◆ **TASK DESCRIPTION**: From the entries, copy every line that carries the string "pair".

** GIVEN RECORDS follows **

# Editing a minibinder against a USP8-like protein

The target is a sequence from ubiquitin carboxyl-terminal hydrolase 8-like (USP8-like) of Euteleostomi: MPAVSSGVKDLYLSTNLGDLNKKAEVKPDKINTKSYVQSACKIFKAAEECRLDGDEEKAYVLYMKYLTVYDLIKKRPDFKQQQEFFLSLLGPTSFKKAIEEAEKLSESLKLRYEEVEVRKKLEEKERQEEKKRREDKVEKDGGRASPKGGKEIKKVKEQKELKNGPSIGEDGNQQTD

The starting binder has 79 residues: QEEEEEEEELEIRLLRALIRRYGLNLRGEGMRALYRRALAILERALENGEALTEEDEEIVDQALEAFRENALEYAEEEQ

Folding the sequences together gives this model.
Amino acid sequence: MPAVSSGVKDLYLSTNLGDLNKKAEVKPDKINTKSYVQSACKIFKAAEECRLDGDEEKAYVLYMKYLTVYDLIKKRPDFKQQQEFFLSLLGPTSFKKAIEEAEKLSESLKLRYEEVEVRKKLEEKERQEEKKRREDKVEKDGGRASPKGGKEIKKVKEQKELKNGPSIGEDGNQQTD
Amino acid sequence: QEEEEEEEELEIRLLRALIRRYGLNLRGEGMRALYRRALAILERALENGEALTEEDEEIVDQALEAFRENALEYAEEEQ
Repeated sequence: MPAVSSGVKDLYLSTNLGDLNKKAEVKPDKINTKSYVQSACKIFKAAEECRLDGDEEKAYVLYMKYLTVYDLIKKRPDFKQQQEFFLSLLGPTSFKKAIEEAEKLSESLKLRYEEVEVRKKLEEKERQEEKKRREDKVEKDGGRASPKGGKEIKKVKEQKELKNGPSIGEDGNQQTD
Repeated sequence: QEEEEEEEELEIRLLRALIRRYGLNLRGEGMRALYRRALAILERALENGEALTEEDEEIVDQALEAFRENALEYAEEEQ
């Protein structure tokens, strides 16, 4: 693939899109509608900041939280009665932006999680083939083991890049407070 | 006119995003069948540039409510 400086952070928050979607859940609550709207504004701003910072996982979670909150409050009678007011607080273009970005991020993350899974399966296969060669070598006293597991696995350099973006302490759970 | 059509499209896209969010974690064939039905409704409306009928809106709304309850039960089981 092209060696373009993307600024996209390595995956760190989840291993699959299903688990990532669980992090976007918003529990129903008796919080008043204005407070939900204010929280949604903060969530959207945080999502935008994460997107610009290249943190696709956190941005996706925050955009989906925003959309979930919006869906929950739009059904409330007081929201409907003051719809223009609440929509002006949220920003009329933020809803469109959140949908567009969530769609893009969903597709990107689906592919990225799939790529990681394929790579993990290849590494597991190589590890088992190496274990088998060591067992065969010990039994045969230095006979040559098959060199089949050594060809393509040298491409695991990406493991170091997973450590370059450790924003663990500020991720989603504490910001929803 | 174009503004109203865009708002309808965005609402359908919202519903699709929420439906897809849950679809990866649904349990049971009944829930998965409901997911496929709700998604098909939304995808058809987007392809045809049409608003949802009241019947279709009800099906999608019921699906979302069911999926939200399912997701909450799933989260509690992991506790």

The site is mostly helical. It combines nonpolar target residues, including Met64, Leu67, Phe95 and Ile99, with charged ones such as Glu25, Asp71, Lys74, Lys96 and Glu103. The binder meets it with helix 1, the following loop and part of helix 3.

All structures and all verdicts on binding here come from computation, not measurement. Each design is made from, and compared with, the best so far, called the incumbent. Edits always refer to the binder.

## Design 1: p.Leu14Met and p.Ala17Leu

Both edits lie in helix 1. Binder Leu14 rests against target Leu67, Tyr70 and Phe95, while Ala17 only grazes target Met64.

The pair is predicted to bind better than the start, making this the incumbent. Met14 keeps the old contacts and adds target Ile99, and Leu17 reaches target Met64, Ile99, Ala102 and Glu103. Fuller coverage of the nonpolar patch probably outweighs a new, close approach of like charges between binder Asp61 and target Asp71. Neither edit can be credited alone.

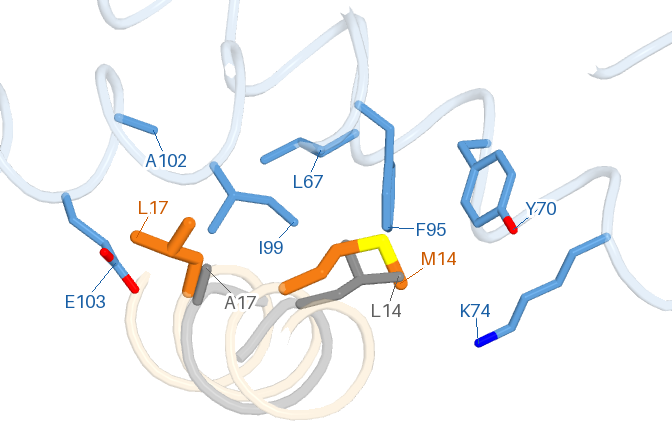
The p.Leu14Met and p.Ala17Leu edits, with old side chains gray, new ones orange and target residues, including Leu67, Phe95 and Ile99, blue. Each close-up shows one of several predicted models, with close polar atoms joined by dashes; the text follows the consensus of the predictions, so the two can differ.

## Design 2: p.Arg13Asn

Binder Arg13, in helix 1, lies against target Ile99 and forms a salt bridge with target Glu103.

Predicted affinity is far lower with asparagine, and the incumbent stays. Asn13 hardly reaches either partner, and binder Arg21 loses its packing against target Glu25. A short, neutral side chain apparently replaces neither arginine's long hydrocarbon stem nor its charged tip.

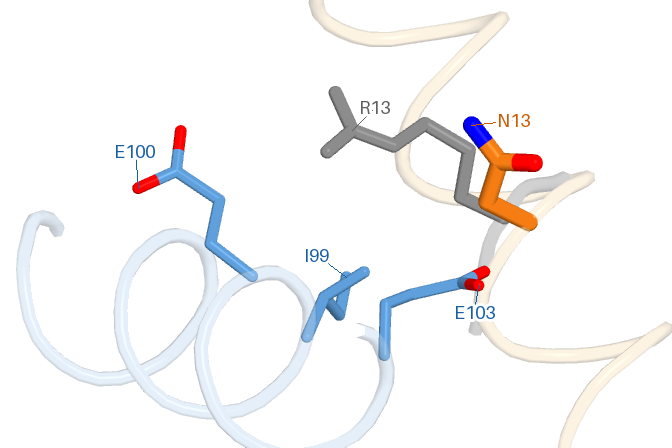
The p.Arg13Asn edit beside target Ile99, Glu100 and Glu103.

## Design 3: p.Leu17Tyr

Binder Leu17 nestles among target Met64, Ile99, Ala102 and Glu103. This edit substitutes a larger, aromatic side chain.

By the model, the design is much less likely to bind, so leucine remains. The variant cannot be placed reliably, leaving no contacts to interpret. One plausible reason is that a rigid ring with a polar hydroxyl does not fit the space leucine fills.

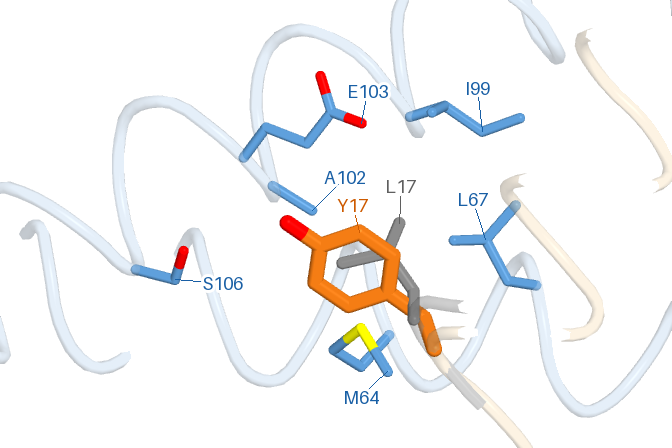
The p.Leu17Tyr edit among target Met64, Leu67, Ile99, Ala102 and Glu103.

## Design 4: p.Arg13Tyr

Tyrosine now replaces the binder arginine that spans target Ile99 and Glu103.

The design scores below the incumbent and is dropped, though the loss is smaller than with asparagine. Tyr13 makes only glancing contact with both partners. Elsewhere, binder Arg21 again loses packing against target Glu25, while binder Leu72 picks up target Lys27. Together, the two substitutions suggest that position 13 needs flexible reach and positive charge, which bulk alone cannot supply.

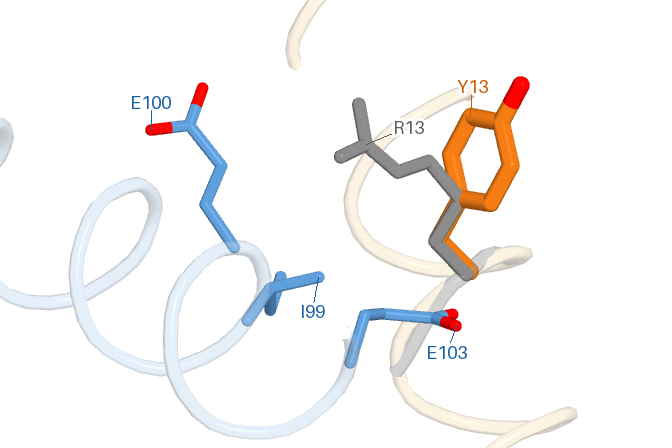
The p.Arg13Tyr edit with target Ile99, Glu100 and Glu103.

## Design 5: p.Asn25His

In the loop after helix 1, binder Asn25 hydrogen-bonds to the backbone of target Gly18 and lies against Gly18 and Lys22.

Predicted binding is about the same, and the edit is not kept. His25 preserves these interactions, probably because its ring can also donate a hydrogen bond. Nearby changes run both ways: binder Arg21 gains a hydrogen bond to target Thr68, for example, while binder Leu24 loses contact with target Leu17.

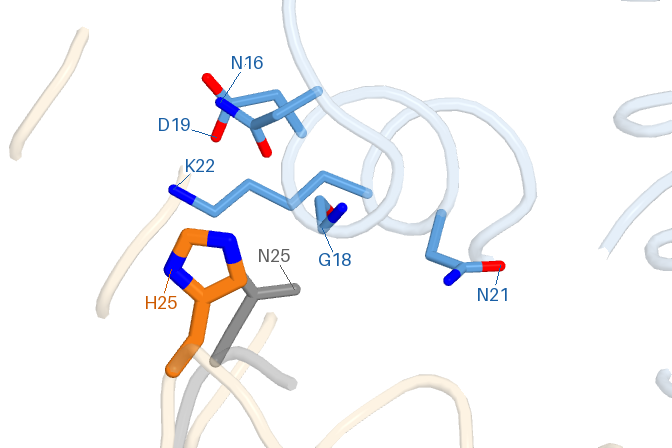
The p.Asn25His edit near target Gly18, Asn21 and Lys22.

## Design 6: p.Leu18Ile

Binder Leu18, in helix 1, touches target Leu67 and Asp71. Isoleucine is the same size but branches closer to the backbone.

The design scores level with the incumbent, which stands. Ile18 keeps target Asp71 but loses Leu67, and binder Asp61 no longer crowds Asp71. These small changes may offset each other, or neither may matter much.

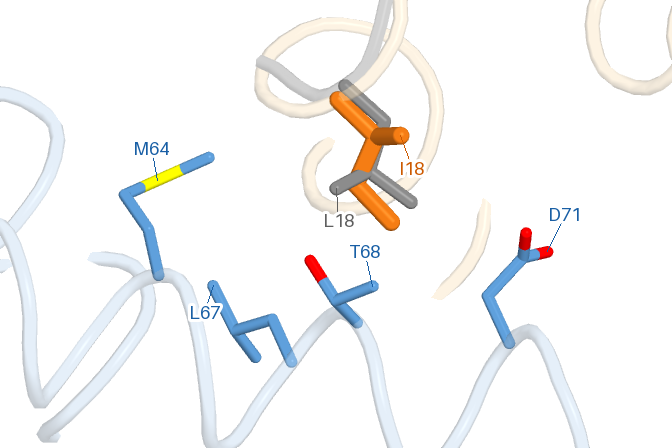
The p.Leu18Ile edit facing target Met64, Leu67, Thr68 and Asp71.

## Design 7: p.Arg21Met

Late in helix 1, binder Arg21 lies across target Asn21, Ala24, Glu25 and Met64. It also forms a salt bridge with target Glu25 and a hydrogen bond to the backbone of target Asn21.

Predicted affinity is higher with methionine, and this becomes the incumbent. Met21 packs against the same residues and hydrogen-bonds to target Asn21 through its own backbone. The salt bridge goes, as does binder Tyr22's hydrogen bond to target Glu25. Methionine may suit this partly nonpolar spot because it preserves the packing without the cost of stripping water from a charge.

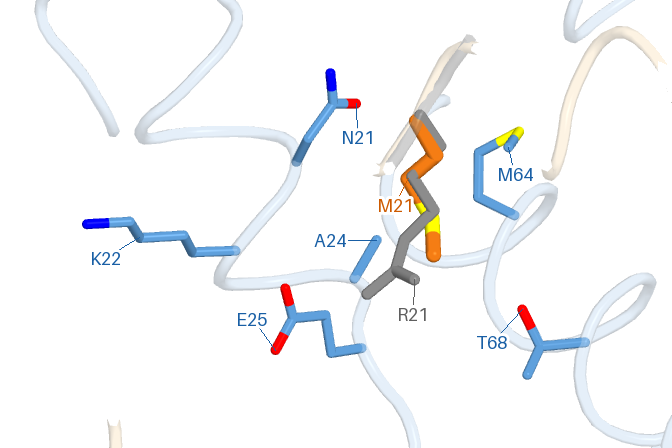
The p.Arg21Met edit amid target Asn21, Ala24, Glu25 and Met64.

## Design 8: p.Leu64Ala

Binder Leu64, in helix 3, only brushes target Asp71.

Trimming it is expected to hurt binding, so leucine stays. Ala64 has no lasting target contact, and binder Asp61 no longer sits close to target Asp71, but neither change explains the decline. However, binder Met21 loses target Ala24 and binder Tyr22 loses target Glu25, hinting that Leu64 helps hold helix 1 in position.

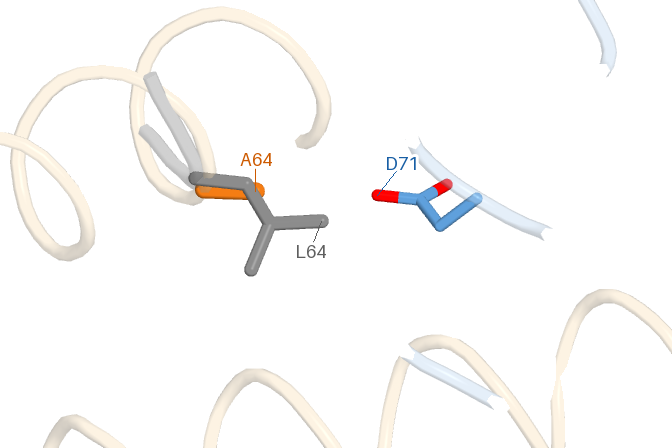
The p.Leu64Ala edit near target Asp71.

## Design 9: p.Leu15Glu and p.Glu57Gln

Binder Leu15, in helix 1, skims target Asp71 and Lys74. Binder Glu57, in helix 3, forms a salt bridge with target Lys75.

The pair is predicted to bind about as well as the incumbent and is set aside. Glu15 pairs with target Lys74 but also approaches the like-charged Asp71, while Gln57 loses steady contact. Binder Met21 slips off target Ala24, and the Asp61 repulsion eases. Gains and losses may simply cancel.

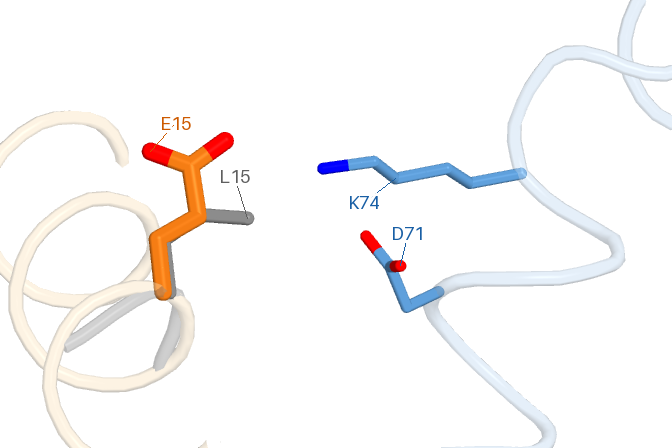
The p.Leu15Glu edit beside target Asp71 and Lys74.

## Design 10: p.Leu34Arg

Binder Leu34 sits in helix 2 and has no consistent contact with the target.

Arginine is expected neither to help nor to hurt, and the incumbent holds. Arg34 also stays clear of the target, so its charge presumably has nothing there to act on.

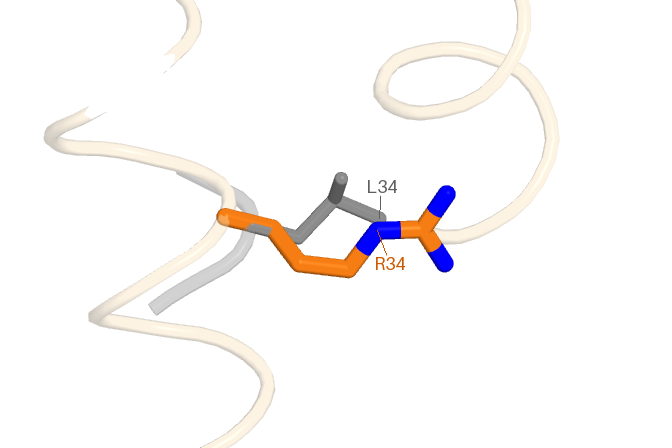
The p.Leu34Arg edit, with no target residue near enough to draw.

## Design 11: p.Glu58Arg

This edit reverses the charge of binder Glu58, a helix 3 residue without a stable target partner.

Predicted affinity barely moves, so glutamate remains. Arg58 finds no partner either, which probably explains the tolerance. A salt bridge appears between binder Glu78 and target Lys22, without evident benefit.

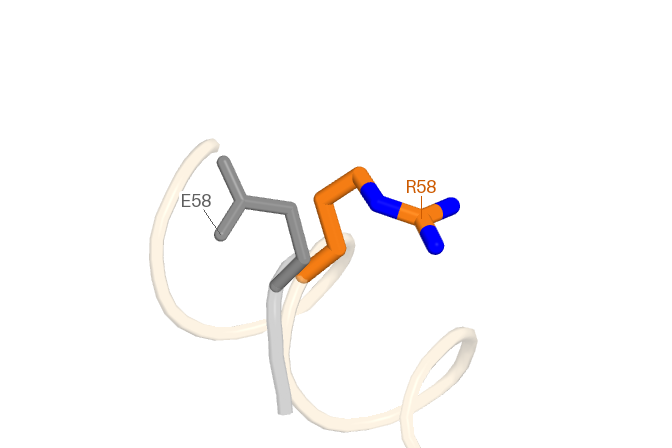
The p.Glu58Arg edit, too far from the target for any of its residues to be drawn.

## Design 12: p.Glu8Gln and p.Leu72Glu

** End of GIVEN RECORDS **

◆ **RESPONSE**:
The pair is predicted to bind better than the start, making this the incumbent. Met14 keeps the old contacts and adds target Ile99, and Leu17 reaches target Met64, Ile99, Ala102 and Glu103. Fuller coverage of the nonpolar patch probably outweighs a new, close approach of like charges between binder Asp61 and target Asp71. Neither edit can be credited alone.
The pair is predicted to bind about as well as the incumbent and is set aside. Glu15 pairs with target Lys74 but also approaches the like-charged Asp71, while Gln57 loses steady contact. Binder Met21 slips off target Ala24, and the Asp61 repulsion eases. Gains and losses may simply cancel.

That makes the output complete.